她疯狂的学习,思考,想要知道,这到底是为什么。起先她怨恨自己的兄弟姐妹,后来,她却明白了,灾难的根源,并不在这座金碧辉煌的皇宫,而是教廷。

错的不是颜色,是人,是制定这一切规则、将自己的同类划分为三六九等的人。

今天教廷可以说,银色是月亮女神的祝福,那明天他们也可以说,黑色是月亮女神的祝福。

是好还是坏,世界的颠覆,不过在他们一念之间,他们就是这个世界的准则。

他们可以翻手为云覆手为雨,制定一切规则,哪怕王室的继承和权利,也要通过教廷高高在上的神明来授予。

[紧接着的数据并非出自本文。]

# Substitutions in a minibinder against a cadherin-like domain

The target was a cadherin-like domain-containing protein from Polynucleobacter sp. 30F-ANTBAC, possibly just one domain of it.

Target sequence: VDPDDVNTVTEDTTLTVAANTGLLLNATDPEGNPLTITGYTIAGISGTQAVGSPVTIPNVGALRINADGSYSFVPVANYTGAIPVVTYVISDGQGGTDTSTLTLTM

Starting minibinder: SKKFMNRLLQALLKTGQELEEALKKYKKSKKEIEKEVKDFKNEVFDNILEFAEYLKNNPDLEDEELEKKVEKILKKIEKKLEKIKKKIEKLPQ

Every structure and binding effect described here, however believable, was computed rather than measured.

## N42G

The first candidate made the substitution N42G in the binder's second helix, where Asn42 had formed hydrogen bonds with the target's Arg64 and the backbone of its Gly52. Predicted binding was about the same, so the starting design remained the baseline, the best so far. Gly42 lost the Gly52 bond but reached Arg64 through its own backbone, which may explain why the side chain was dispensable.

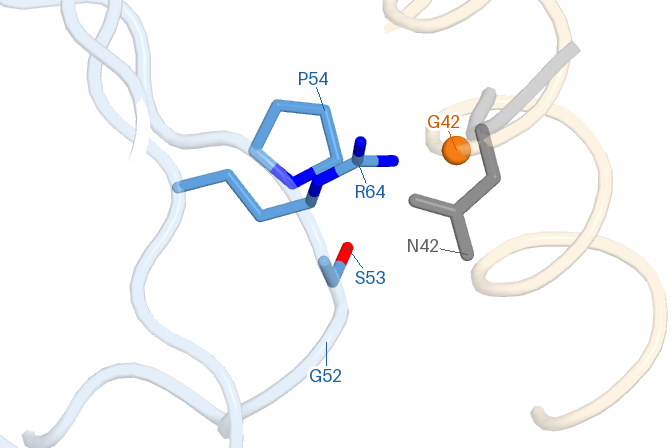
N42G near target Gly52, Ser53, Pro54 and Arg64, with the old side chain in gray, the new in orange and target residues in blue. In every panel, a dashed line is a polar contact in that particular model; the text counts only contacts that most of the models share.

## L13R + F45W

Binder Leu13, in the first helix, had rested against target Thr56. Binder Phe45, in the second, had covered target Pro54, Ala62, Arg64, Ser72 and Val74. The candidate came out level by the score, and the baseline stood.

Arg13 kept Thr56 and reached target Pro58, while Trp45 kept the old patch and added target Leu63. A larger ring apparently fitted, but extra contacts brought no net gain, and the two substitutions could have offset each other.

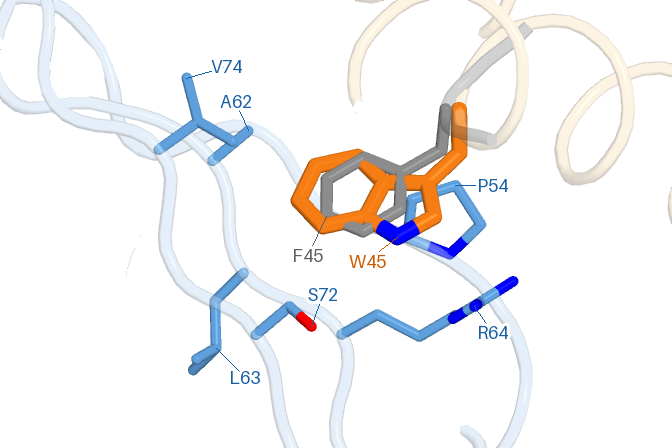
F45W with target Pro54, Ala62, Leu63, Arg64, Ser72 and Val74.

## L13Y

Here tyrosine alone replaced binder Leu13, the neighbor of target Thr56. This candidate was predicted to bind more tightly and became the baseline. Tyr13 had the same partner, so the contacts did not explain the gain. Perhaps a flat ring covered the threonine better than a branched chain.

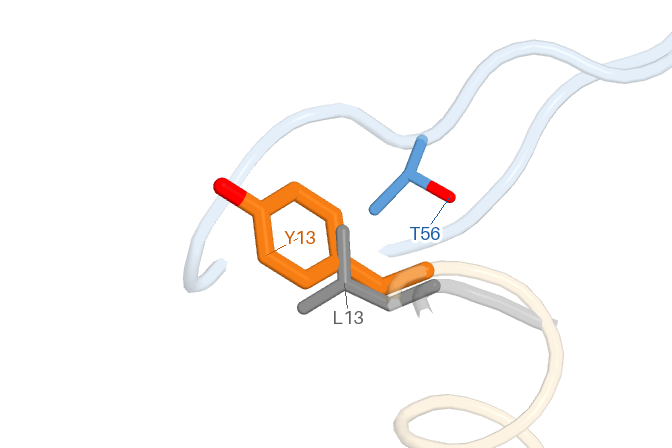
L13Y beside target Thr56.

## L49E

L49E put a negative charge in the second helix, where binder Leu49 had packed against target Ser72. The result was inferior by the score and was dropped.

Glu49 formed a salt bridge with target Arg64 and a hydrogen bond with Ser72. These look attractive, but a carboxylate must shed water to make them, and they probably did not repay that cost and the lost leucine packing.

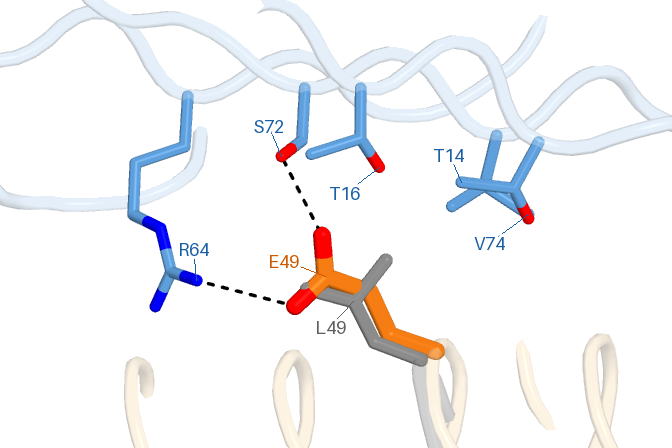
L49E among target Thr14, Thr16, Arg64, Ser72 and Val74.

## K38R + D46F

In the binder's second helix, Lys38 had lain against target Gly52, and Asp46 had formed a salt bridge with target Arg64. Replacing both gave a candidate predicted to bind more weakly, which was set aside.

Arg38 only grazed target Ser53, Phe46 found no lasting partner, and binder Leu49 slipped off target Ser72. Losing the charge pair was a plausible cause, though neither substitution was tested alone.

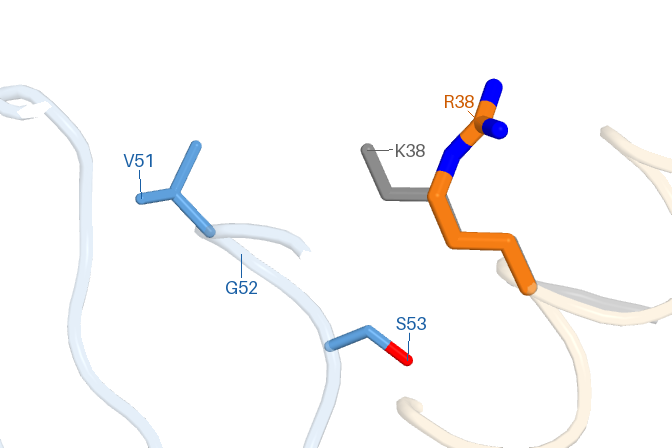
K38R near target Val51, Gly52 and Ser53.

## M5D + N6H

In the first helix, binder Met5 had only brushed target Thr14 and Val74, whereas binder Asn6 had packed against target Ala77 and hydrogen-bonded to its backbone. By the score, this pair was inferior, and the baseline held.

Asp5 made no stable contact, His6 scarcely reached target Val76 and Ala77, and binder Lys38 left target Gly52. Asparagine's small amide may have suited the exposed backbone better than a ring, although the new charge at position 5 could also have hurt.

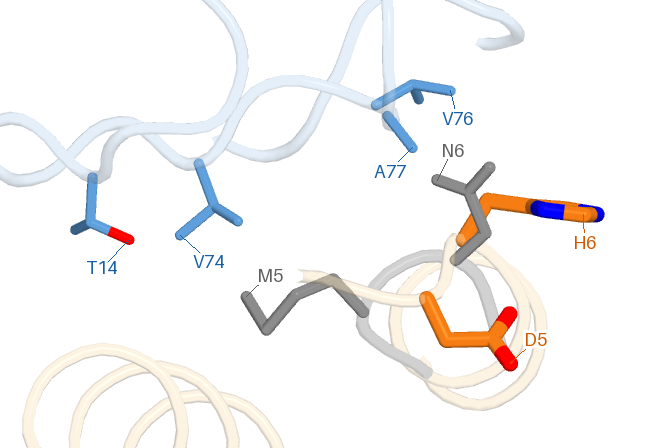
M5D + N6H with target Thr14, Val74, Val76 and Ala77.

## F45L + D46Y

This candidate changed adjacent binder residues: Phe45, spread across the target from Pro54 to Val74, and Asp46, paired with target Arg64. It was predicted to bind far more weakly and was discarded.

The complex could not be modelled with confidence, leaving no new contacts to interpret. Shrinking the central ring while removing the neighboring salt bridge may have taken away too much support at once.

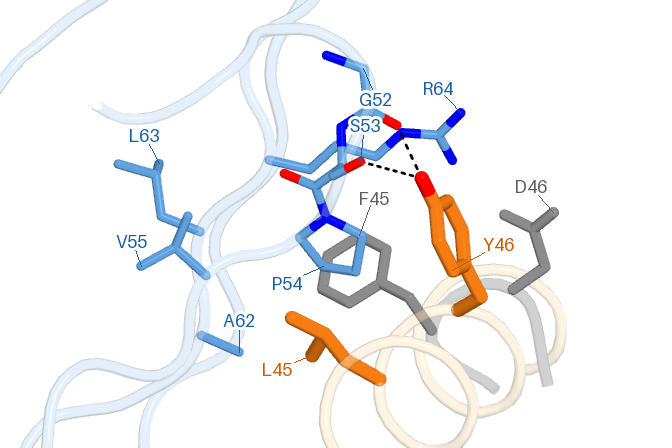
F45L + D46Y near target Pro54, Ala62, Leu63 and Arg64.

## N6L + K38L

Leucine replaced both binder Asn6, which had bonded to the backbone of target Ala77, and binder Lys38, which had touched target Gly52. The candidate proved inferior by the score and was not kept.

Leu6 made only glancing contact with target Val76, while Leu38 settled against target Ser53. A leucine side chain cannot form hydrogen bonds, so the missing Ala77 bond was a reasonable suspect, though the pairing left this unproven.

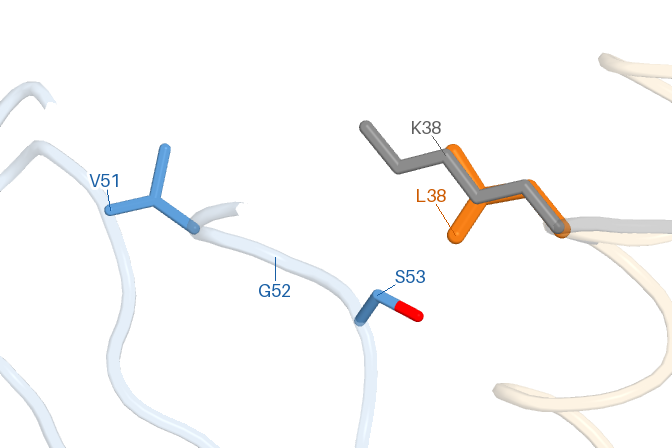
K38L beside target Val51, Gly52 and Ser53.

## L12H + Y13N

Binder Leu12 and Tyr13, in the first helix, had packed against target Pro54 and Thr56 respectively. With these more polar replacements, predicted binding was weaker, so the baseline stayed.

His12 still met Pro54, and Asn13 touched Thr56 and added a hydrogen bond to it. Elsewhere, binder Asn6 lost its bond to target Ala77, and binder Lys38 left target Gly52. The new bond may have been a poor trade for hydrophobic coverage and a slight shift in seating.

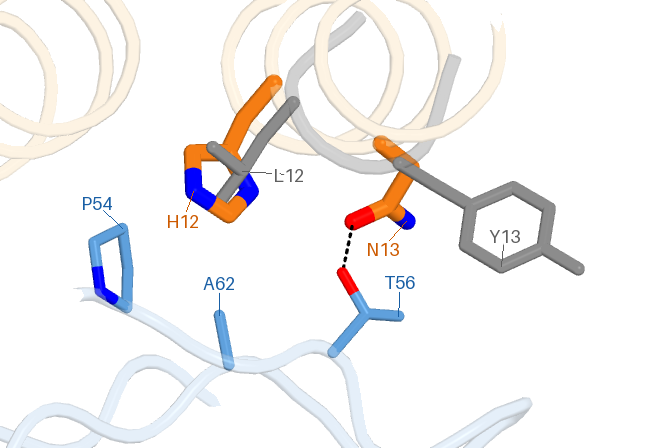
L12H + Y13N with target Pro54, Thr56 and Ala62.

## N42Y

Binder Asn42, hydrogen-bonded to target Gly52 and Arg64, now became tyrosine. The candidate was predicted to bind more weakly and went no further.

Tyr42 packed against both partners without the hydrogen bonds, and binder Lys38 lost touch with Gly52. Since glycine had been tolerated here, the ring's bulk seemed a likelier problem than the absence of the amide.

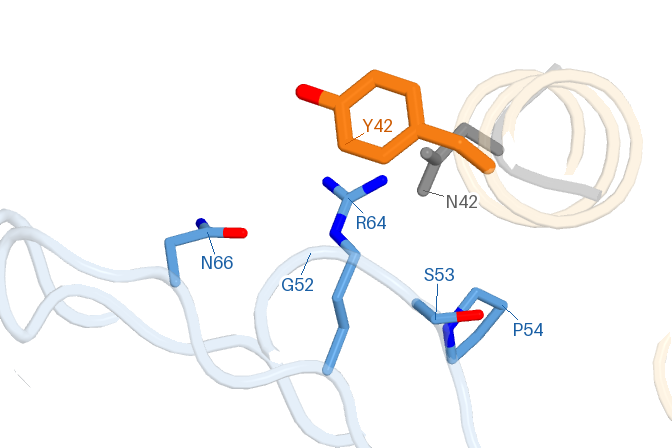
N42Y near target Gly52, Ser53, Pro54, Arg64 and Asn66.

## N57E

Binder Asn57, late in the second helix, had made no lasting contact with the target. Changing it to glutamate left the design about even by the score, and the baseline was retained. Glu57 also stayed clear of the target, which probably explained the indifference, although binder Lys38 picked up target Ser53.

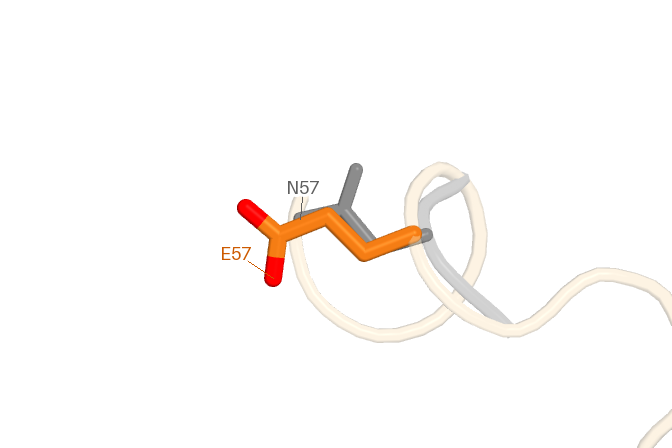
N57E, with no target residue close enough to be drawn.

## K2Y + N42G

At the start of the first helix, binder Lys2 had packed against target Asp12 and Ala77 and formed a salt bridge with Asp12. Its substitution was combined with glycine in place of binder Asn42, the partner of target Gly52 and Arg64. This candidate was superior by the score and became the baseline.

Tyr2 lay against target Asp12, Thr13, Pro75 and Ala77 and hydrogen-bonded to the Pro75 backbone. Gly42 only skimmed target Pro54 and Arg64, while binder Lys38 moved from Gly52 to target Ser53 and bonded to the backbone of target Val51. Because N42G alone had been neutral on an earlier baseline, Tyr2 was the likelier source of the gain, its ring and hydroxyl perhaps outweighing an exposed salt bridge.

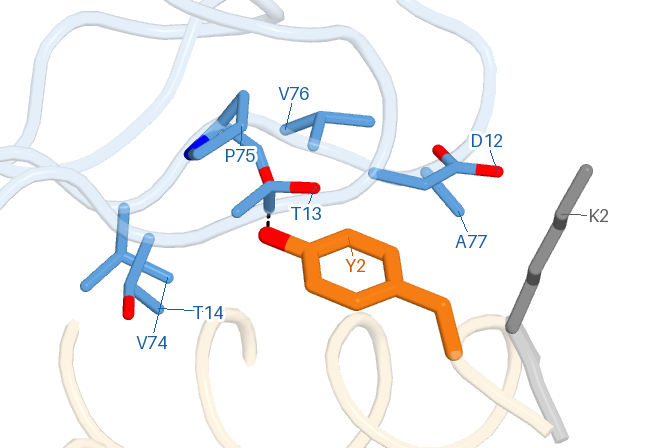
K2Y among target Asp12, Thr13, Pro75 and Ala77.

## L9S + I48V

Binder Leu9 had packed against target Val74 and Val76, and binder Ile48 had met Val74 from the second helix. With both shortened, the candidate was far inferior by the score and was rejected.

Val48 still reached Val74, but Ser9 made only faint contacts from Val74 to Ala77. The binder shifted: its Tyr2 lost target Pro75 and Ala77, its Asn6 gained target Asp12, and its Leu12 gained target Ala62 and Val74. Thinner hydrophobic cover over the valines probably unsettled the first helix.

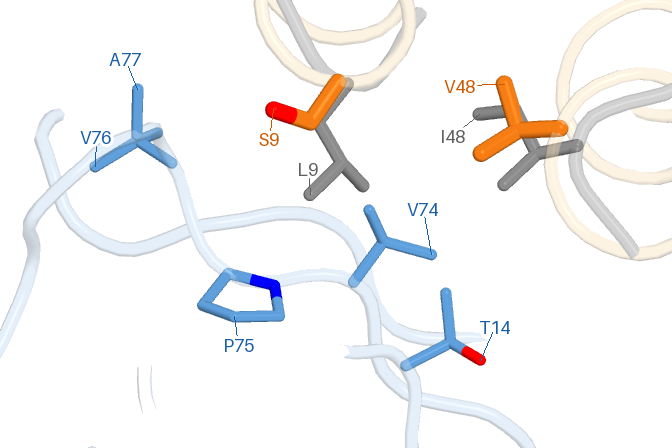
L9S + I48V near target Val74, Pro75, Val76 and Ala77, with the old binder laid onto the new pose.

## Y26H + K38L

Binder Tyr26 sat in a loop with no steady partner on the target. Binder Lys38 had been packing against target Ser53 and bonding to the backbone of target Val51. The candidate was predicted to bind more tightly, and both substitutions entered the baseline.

他们是天,他们是地,他们代表世界的意志,掌控所有人。

就因为这可笑的规则,她才会饱受欺凌。

从那一刻起,露西就发誓,她要成为制定规则的人。

让这该死的颜色见鬼去吧!

她喜欢银色,就顶着银色的头发招摇过市。她喜欢黑色,也能顶着黑色的头发出去,不让人置喙。

这是她的自由,不因其他人的评判而改变。

露西觉醒了了不得的东西,从此她更加努力往自己想要的目标靠近,她想要成为这个国家的王。

为了这个目标,她付出很多努力。

不管是什么课程,她永远是最拼命的,她努力摘掉自己身上的标签,想要获得所有人的认同。她想把这令人作呕的规则从国家的法典剔除出去,想让所有黑色头发的人,都能堂堂正正走在街上,而不是受人白眼。付出十倍的努力,却只能拿回一成的报酬。

理想很丰满,现实很骨感。

露西终究还是太年轻了,她努力的讨好父王,和兄弟姐妹争权,以为做好自己,让民众看到她的优秀,她就能有机会给这个国家带去变革,却没想到,她的对手不仅仅只是一个教皇,而是一个盘根多年的庞然大物。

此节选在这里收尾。